Zaid Ali Khadim was admitted a few months ago for the treatment of Fanconi Anaemia, a sort of inherited bone-marrow failure syndrome in which his body was not producing red cells, white cells and platelets, said doctors in the latest health bulletin issued on Wedneday.
His elder brother was also suffering from similar problem but died of intracranial bleed few years ago.
Khadim was referred to Artemis Hospital for the treatment, but he did not have any matched sibling donor on Human Leukocyte Antigen or any unrelated donor.
The team of doctors attending to the case was headed by Vikas Dua, Consultant, Paediatric Bone Marrow Transplant (BMT).
“Dr. Dua and his team took it as a challenge and decided to conduct a Haplo-identical Stem Cell Transplant (half matched transplant) with 45-year-old father being the donor. The transplant went off well and the patient is recovering well now post six months of the transplant,” senior consultant Nava Baro said.

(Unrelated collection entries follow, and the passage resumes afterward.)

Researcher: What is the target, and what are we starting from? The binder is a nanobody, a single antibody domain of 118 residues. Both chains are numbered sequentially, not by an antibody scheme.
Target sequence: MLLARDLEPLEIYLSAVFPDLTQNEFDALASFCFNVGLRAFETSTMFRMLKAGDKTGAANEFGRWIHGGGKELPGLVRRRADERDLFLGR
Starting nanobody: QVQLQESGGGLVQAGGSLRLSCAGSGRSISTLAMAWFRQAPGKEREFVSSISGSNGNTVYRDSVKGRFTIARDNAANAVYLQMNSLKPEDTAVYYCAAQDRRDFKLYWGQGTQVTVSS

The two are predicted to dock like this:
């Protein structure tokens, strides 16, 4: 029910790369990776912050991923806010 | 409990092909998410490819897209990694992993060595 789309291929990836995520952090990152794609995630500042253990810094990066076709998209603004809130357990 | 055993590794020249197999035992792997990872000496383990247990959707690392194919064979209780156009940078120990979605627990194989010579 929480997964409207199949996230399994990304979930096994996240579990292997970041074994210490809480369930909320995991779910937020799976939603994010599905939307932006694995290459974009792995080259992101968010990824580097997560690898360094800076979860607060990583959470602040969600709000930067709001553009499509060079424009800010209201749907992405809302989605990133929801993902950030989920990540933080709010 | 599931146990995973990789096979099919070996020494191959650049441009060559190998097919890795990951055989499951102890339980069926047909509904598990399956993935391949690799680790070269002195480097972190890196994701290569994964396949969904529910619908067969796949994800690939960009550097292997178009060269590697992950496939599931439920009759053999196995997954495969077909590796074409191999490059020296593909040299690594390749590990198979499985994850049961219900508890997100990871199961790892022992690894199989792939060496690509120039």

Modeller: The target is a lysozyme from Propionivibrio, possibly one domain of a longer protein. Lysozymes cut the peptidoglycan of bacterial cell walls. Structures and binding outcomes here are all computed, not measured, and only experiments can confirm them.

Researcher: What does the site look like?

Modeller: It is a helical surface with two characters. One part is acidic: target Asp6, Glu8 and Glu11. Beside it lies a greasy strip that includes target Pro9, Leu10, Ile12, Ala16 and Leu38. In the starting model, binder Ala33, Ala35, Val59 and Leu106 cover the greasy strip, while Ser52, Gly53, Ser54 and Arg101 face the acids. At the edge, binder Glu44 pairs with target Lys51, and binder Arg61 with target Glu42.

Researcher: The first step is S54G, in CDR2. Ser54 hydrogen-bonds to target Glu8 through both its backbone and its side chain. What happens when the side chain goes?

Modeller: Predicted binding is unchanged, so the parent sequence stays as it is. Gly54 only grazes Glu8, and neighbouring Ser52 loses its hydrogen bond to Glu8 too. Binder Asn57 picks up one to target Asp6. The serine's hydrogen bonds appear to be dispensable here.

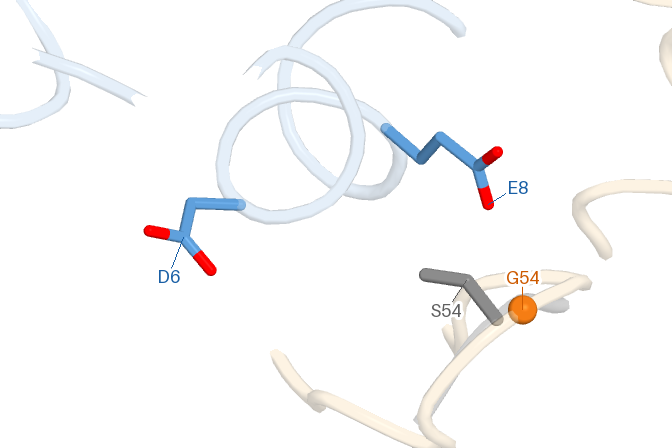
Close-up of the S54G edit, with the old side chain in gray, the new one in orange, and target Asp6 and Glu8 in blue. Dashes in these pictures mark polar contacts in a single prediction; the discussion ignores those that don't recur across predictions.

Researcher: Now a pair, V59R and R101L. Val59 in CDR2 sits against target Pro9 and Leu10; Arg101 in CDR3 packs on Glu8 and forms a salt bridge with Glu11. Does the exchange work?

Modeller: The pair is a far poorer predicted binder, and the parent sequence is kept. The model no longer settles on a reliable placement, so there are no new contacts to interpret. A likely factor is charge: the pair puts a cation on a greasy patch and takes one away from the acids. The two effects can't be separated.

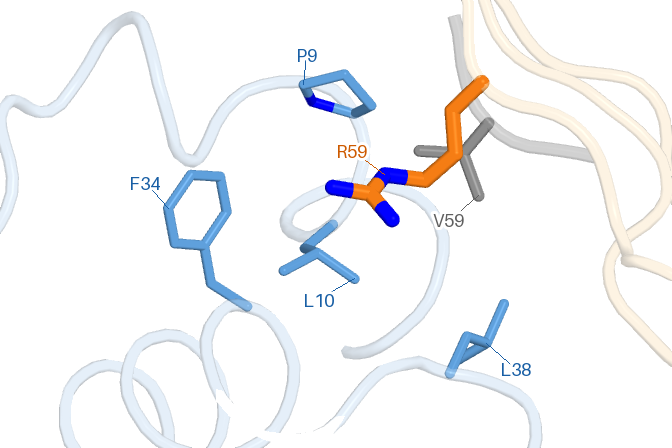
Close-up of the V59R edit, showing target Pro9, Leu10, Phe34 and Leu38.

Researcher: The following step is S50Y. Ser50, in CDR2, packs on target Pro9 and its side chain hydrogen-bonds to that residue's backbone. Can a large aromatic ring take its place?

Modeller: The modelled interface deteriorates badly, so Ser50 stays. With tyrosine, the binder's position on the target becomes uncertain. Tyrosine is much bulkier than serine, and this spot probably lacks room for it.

Fanconi Anaemia is a rare disease – a kind of inherited bone marrow failure syndrome where the body of the patient does not make red blood cells and the patient requires monthly blood transfusion.
In most of the affected patients, a Bone Marrow Transplant is the only way to cure it. Bone Marrow/Stem cell transplantation involves replacing of diseased blood-forming cells with another person’s healthy stem cells.
“Sadly, it may not be always possible to find a complete matched donor. The success of a transplant depends on various reasons like, how close the match is between child and donor and the patient’s age; matched siblings are best,” Baro said.
However, the chance of a complete match is very minimal.
Dua said, “In the case of Zaid, we decided to go ahead with the transplant as his father being the half-matched donor. We are extremely happy and glad that the transplant went off well and Zaid is recovering well at the moment.”
Fanconi Anaemi is a genetically inherited disease with an incidence of 1 per 350,000 births. It happens due to the genetic defect in a cluster of proteins responsible for DNA repair.
As a result of it, most of the Fanconi Anaemia patients develop cancer and about 90 percent of them develop bone marrow failure by the age of 40.